New York – Pace is pleased to present an exhibition of new large-scale works by Joel Shapiro at its 510 West 25th Street gallery in New York. The artist’s first solo show with Pace in New York since 2014, this presentation, which will be accompanied by a new catalogue from Pace Publishing featuring an essay by poet and scholar Vincent Katz, will run from September 13 to October 26, spotlighting three never-before-exhibited painted wood sculptures.

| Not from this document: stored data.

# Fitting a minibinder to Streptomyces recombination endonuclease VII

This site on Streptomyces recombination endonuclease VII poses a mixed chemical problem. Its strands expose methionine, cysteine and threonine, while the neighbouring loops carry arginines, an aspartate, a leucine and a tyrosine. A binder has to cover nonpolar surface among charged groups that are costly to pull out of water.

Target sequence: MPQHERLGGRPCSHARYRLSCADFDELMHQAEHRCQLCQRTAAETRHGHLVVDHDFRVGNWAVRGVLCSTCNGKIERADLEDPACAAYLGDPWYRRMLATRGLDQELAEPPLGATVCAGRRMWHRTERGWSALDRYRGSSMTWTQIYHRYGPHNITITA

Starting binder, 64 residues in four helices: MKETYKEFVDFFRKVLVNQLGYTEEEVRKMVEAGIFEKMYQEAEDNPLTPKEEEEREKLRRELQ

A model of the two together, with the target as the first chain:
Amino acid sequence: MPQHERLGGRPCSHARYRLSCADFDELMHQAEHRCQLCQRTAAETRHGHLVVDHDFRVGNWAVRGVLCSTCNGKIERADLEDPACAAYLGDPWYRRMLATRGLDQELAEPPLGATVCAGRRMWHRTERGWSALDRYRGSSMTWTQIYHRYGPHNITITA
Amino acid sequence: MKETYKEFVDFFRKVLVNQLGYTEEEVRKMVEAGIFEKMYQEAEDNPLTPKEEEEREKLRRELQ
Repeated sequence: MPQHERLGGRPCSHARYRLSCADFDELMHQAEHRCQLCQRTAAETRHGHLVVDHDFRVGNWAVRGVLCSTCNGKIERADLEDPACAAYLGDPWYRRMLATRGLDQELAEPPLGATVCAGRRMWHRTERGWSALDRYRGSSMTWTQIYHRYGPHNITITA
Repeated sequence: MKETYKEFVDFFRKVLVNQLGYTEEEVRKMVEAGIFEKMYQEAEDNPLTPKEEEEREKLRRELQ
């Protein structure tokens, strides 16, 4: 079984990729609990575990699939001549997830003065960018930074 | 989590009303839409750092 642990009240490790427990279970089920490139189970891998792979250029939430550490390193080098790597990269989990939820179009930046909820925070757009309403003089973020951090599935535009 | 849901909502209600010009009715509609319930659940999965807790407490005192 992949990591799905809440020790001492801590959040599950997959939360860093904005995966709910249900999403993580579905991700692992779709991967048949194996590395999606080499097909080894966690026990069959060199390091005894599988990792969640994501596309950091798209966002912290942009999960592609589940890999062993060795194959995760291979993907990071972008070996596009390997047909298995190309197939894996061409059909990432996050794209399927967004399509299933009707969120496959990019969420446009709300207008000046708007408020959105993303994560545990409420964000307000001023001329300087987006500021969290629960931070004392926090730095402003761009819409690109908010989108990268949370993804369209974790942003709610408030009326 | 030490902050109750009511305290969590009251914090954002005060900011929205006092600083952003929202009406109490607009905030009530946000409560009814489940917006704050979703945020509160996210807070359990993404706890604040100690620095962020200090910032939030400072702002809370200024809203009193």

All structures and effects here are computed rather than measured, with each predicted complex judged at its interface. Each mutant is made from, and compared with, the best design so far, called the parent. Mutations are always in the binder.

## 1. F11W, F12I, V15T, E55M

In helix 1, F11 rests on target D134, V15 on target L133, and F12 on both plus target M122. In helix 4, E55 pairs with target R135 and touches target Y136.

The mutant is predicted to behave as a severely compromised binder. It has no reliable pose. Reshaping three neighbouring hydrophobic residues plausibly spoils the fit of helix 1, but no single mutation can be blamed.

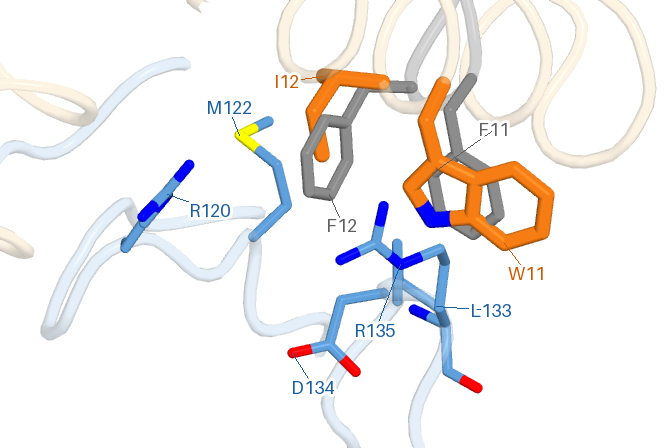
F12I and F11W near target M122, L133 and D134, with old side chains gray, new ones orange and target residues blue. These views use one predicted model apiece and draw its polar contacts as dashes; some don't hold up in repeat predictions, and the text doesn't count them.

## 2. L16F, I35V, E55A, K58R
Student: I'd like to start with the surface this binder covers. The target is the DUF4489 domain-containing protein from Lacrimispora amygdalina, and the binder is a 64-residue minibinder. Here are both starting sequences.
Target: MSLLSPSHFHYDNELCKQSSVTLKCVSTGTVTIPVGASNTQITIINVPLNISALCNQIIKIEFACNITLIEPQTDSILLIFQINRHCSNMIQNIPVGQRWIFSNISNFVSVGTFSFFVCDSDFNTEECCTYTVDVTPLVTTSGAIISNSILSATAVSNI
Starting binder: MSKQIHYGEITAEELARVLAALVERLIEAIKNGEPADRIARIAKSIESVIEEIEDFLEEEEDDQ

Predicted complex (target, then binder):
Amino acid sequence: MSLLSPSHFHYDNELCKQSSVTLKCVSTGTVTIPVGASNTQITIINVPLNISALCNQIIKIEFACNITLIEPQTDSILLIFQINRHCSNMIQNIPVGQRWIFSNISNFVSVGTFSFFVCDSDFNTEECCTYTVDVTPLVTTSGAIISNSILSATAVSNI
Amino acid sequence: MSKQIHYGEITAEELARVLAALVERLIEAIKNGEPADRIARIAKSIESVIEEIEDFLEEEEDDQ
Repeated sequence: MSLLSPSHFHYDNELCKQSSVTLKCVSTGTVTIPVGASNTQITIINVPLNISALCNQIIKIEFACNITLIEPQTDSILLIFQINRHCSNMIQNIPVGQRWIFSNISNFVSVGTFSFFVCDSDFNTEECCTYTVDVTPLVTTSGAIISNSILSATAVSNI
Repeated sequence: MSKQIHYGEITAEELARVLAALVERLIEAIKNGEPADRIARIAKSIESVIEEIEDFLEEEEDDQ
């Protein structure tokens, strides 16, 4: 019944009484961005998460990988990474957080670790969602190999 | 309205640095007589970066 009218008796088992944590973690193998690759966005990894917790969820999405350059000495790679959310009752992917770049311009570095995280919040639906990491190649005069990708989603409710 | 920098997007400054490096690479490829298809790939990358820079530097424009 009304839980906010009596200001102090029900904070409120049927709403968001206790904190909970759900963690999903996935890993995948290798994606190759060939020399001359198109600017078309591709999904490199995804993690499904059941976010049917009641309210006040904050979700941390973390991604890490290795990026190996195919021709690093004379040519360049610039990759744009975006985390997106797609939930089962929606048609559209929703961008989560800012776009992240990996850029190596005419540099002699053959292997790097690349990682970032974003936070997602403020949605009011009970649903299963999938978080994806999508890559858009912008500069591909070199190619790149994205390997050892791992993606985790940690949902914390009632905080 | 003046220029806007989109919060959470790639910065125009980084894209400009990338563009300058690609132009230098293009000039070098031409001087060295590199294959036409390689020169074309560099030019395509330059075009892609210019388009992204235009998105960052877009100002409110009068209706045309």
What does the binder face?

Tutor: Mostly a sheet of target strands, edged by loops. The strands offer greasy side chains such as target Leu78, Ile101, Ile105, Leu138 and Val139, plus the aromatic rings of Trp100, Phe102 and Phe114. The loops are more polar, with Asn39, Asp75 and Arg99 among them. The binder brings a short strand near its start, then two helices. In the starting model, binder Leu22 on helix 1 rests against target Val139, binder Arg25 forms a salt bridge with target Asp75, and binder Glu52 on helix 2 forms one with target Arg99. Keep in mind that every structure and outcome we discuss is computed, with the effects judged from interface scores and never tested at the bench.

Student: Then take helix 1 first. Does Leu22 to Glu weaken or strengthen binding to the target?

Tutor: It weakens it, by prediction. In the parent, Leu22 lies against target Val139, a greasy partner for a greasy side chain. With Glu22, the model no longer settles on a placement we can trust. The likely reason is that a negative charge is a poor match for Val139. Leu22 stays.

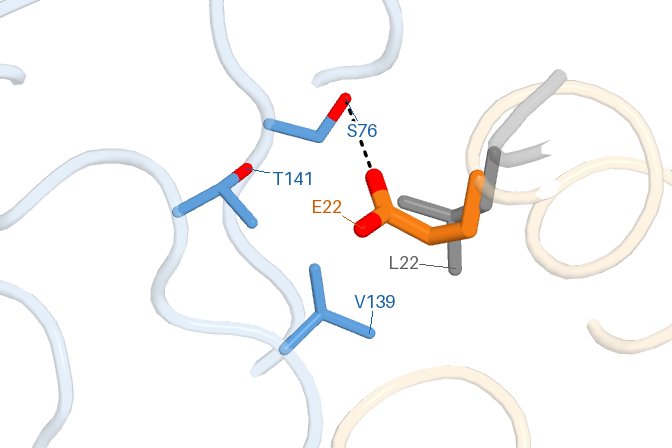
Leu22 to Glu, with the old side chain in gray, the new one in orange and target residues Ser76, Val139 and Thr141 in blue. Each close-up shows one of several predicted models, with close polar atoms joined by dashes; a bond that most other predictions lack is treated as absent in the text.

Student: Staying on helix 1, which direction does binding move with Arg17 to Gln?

One of America’s most renowned artists, Shapiro has pushed the boundaries of sculptural form over the course of his 55-year career with a body of work distinguished by its dynamism, complexity, and formal elegance. Over the past two decades, the kinetic, often cantilevered compositions that defined Shapiro’s work throughout the 1980s and 1990s have been torn apart and reassembled into newly rapturous, chromatic combinations. In his upcoming show in New York, Shapiro relinquishes the suspended forms of his 2010 Pace installation—which the late critic Peter Schjeldahl described in The New Yorker as “like a Malevich canvas bursting to life in 3-D”—and returns with renewed vigor to vibrant, precariously joined, free-standing sculptures that, although floor-bound, retain intimations of flight, expansion, and buoyancy. All the works in this exhibition began as studies between 2020 and 2022, and the centerpiece will be a multipart sculpture, ARK, which careens across the gallery as it verges on taking off, its brightly colored limbs, volumes, and planks projecting outward as if from a maelstrom.

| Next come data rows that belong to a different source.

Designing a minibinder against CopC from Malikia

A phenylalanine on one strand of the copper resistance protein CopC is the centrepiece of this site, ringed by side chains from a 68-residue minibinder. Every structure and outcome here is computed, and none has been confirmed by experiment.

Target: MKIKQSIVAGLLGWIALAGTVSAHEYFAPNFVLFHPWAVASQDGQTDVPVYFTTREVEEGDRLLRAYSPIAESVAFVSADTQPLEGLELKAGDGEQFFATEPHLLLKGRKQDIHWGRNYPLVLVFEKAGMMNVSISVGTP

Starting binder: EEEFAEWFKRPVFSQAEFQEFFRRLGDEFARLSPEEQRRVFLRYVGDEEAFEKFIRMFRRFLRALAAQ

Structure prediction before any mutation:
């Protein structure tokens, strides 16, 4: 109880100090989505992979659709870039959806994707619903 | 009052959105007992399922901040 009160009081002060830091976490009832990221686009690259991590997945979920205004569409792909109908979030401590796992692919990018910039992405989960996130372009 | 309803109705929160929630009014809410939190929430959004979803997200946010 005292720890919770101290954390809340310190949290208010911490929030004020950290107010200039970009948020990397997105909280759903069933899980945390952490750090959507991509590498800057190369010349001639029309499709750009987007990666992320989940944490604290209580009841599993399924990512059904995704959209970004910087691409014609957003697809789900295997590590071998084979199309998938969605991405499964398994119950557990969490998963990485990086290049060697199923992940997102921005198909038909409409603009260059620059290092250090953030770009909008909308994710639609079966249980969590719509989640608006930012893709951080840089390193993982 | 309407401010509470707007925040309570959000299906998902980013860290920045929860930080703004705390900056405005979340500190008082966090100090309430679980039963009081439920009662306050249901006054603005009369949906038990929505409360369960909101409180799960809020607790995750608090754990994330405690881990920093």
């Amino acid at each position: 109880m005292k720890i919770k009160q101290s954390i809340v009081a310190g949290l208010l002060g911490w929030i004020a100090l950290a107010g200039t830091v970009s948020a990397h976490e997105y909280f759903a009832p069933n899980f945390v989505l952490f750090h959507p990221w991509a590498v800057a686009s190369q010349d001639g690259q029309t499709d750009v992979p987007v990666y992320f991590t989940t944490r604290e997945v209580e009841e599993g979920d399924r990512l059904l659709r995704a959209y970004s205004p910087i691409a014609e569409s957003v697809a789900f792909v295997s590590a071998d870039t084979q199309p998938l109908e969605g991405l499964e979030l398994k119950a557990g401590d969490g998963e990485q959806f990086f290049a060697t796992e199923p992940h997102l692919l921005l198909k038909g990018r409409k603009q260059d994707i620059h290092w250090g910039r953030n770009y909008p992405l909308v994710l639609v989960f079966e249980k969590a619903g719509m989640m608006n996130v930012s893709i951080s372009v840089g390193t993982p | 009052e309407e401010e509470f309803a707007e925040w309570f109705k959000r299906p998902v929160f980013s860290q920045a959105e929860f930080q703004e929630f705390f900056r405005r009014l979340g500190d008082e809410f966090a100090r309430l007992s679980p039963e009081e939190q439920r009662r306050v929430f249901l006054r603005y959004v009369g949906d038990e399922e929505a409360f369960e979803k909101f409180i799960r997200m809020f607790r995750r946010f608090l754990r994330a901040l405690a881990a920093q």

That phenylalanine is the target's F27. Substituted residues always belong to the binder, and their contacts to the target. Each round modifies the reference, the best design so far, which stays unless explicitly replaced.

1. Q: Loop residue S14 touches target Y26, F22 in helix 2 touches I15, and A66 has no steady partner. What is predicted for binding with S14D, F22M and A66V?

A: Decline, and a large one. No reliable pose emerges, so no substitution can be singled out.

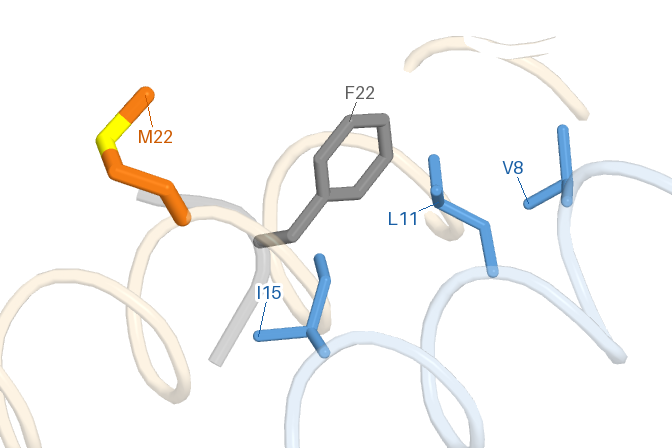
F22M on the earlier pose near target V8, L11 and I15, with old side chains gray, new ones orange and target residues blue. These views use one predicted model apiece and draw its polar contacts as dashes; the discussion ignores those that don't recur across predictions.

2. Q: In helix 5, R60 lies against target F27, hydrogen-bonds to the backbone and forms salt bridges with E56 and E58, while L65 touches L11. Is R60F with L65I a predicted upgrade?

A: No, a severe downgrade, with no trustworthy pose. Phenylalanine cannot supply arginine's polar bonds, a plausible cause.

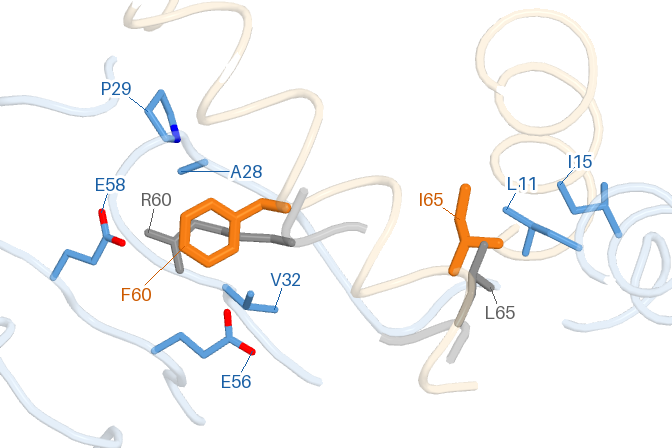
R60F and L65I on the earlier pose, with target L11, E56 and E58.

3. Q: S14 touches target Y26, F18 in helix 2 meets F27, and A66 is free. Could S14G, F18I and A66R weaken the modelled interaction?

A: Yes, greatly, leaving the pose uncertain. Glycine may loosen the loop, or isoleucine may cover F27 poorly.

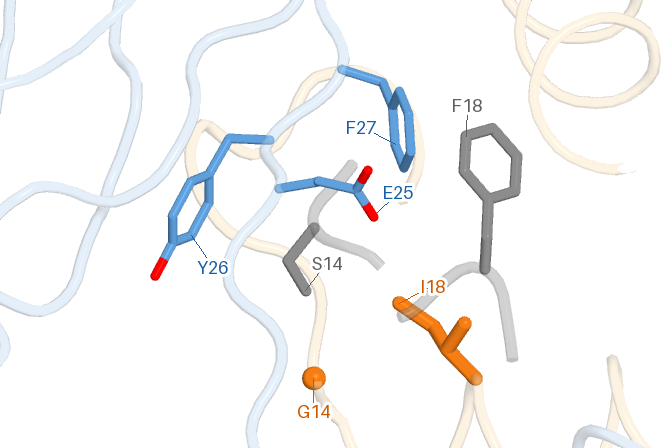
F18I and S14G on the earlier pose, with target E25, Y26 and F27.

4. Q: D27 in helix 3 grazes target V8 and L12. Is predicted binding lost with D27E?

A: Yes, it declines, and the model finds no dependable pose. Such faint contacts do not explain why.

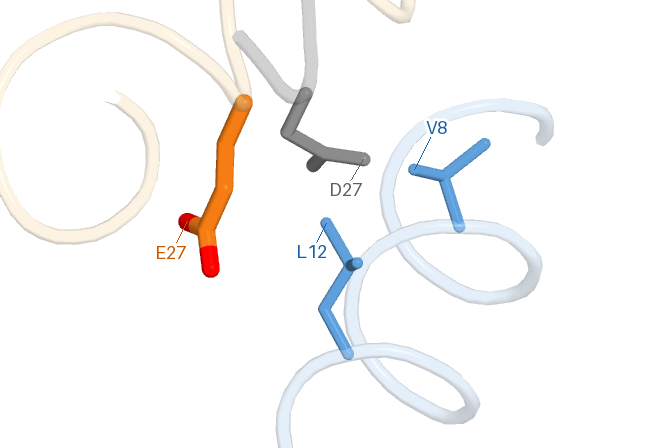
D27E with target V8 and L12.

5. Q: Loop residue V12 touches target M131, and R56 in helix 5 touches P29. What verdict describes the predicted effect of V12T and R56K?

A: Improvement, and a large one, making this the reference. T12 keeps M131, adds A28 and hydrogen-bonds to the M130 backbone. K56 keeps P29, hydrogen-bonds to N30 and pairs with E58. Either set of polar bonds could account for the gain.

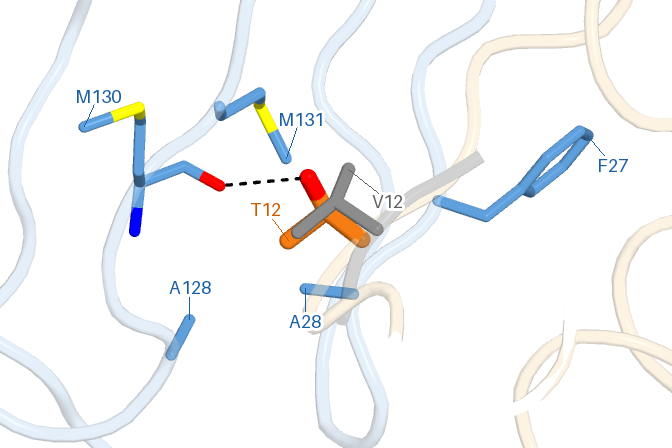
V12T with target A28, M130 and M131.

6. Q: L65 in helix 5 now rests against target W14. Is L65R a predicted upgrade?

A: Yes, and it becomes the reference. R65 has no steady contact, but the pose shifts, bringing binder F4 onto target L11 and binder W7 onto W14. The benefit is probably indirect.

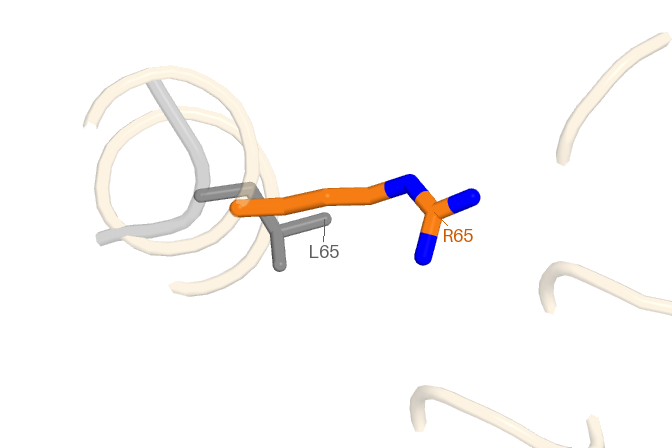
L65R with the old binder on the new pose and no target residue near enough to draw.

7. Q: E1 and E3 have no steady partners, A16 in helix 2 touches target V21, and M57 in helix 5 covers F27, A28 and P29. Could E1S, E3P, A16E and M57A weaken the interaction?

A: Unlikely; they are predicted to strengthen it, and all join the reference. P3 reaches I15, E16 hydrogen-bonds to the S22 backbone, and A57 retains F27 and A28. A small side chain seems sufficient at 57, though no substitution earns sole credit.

Joel Shapiro (b. 1941, New York) is an artist of international prominence. He has executed more than thirty commissions and publicly sited sculptures in major Asian, European and North American cities and has been the subject of more than 160 solo exhibitions and retrospectives internationally. In his recent investigations of the expressive possibility of form and colour in space, the artist suspends painted wooden elements from the ceiling, wall, and floor, exploring the projection of thought into space without the constraint of architecture. In 2011, the artist energized the monumental forty-three foot-tall gallery at the Museum Ludwig in Cologne, Germany with fifteen vibrantly painted wooden elements.